§ Exercise goal:
Write every entry out again, exactly as given.

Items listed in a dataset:

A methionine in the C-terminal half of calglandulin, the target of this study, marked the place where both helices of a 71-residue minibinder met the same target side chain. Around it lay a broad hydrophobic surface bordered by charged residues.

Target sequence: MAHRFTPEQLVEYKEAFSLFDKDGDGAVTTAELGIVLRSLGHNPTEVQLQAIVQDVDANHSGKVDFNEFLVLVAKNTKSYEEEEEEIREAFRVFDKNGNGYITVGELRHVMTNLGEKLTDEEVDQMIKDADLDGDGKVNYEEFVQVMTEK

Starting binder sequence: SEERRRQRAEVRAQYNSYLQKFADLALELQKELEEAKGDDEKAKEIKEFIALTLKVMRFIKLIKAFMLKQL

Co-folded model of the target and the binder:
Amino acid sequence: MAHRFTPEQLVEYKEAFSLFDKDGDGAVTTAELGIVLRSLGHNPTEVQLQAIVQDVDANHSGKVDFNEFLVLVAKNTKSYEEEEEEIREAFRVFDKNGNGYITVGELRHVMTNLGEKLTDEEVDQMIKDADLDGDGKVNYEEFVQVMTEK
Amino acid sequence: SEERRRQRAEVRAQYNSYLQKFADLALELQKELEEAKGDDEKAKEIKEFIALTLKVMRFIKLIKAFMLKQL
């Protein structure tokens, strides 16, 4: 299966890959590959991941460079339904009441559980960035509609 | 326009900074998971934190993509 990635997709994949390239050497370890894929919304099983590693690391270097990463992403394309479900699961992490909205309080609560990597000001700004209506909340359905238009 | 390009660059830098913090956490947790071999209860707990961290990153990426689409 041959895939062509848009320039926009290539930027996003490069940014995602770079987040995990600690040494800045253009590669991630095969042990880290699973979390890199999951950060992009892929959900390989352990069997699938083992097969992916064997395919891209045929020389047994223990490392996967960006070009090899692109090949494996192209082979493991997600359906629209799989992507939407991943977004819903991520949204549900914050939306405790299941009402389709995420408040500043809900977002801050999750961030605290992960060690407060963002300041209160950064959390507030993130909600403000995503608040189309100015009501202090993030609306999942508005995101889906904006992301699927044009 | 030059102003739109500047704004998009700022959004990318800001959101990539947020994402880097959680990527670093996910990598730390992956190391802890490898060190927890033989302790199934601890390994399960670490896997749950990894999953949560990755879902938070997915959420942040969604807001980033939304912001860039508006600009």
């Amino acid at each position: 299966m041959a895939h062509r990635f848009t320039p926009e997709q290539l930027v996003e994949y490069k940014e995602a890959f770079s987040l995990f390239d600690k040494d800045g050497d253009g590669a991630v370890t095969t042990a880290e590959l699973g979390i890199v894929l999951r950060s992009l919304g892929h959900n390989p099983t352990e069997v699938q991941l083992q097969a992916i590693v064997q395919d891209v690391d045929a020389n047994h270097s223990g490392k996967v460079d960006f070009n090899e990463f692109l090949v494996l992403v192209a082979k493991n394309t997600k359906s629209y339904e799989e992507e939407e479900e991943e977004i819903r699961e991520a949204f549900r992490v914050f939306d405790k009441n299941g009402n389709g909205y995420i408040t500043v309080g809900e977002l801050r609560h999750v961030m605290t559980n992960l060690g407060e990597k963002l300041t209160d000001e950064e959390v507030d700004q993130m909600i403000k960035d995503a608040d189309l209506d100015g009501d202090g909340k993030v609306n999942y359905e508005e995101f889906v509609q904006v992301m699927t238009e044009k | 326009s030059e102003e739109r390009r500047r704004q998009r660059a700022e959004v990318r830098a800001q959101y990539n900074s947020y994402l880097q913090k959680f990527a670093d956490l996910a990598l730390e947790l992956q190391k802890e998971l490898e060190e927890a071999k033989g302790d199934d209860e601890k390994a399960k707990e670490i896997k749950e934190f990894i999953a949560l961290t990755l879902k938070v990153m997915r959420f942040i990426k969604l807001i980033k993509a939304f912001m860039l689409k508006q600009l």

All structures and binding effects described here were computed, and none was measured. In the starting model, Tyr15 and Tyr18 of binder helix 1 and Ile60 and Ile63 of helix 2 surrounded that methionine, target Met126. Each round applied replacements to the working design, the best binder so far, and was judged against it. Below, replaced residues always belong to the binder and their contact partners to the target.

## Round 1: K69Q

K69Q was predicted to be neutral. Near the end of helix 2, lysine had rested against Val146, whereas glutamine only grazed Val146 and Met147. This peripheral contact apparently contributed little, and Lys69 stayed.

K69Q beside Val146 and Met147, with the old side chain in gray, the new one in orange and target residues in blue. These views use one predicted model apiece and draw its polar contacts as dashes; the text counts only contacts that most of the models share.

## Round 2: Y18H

§ The completed task:
A methionine in the C-terminal half of calglandulin, the target of this study, marked the place where both helices of a 71-residue minibinder met the same target side chain. Around it lay a broad hydrophobic surface bordered by charged residues.

Target sequence: MAHRFTPEQLVEYKEAFSLFDKDGDGAVTTAELGIVLRSLGHNPTEVQLQAIVQDVDANHSGKVDFNEFLVLVAKNTKSYEEEEEEIREAFRVFDKNGNGYITVGELRHVMTNLGEKLTDEEVDQMIKDADLDGDGKVNYEEFVQVMTEK

Starting binder sequence: SEERRRQRAEVRAQYNSYLQKFADLALELQKELEEAKGDDEKAKEIKEFIALTLKVMRFIKLIKAFMLKQL

Co-folded model of the target and the binder:
Amino acid sequence: MAHRFTPEQLVEYKEAFSLFDKDGDGAVTTAELGIVLRSLGHNPTEVQLQAIVQDVDANHSGKVDFNEFLVLVAKNTKSYEEEEEEIREAFRVFDKNGNGYITVGELRHVMTNLGEKLTDEEVDQMIKDADLDGDGKVNYEEFVQVMTEK
Amino acid sequence: SEERRRQRAEVRAQYNSYLQKFADLALELQKELEEAKGDDEKAKEIKEFIALTLKVMRFIKLIKAFMLKQL
């Protein structure tokens, strides 16, 4: 299966890959590959991941460079339904009441559980960035509609 | 326009900074998971934190993509 990635997709994949390239050497370890894929919304099983590693690391270097990463992403394309479900699961992490909205309080609560990597000001700004209506909340359905238009 | 390009660059830098913090956490947790071999209860707990961290990153990426689409 041959895939062509848009320039926009290539930027996003490069940014995602770079987040995990600690040494800045253009590669991630095969042990880290699973979390890199999951950060992009892929959900390989352990069997699938083992097969992916064997395919891209045929020389047994223990490392996967960006070009090899692109090949494996192209082979493991997600359906629209799989992507939407991943977004819903991520949204549900914050939306405790299941009402389709995420408040500043809900977002801050999750961030605290992960060690407060963002300041209160950064959390507030993130909600403000995503608040189309100015009501202090993030609306999942508005995101889906904006992301699927044009 | 030059102003739109500047704004998009700022959004990318800001959101990539947020994402880097959680990527670093996910990598730390992956190391802890490898060190927890033989302790199934601890390994399960670490896997749950990894999953949560990755879902938070997915959420942040969604807001980033939304912001860039508006600009």
């Amino acid at each position: 299966m041959a895939h062509r990635f848009t320039p926009e997709q290539l930027v996003e994949y490069k940014e995602a890959f770079s987040l995990f390239d600690k040494d800045g050497d253009g590669a991630v370890t095969t042990a880290e590959l699973g979390i890199v894929l999951r950060s992009l919304g892929h959900n390989p099983t352990e069997v699938q991941l083992q097969a992916i590693v064997q395919d891209v690391d045929a020389n047994h270097s223990g490392k996967v460079d960006f070009n090899e990463f692109l090949v494996l992403v192209a082979k493991n394309t997600k359906s629209y339904e799989e992507e939407e479900e991943e977004i819903r699961e991520a949204f549900r992490v914050f939306d405790k009441n299941g009402n389709g909205y995420i408040t500043v309080g809900e977002l801050r609560h999750v961030m605290t559980n992960l060690g407060e990597k963002l300041t209160d000001e950064e959390v507030d700004q993130m909600i403000k960035d995503a608040d189309l209506d100015g009501d202090g909340k993030v609306n999942y359905e508005e995101f889906v509609q904006v992301m699927t238009e044009k | 326009s030059e102003e739109r390009r500047r704004q998009r660059a700022e959004v990318r830098a800001q959101y990539n900074s947020y994402l880097q913090k959680f990527a670093d956490l996910a990598l730390e947790l992956q190391k802890e998971l490898e060190e927890a071999k033989g302790d199934d209860e601890k390994a399960k707990e670490i896997k749950e934190f990894i999953a949560l961290t990755l879902k938070v990153m997915r959420f942040i990426k969604l807001i980033k993509a939304f912001m860039l689409k508006q600009l």

All structures and binding effects described here were computed, and none was measured. In the starting model, Tyr15 and Tyr18 of binder helix 1 and Ile60 and Ile63 of helix 2 surrounded that methionine, target Met126. Each round applied replacements to the working design, the best binder so far, and was judged against it. Below, replaced residues always belong to the binder and their contact partners to the target.

## Round 1: K69Q

K69Q was predicted to be neutral. Near the end of helix 2, lysine had rested against Val146, whereas glutamine only grazed Val146 and Met147. This peripheral contact apparently contributed little, and Lys69 stayed.

K69Q beside Val146 and Met147, with the old side chain in gray, the new one in orange and target residues in blue. These views use one predicted model apiece and draw its polar contacts as dashes; the text counts only contacts that most of the models share.

## Round 2: Y18H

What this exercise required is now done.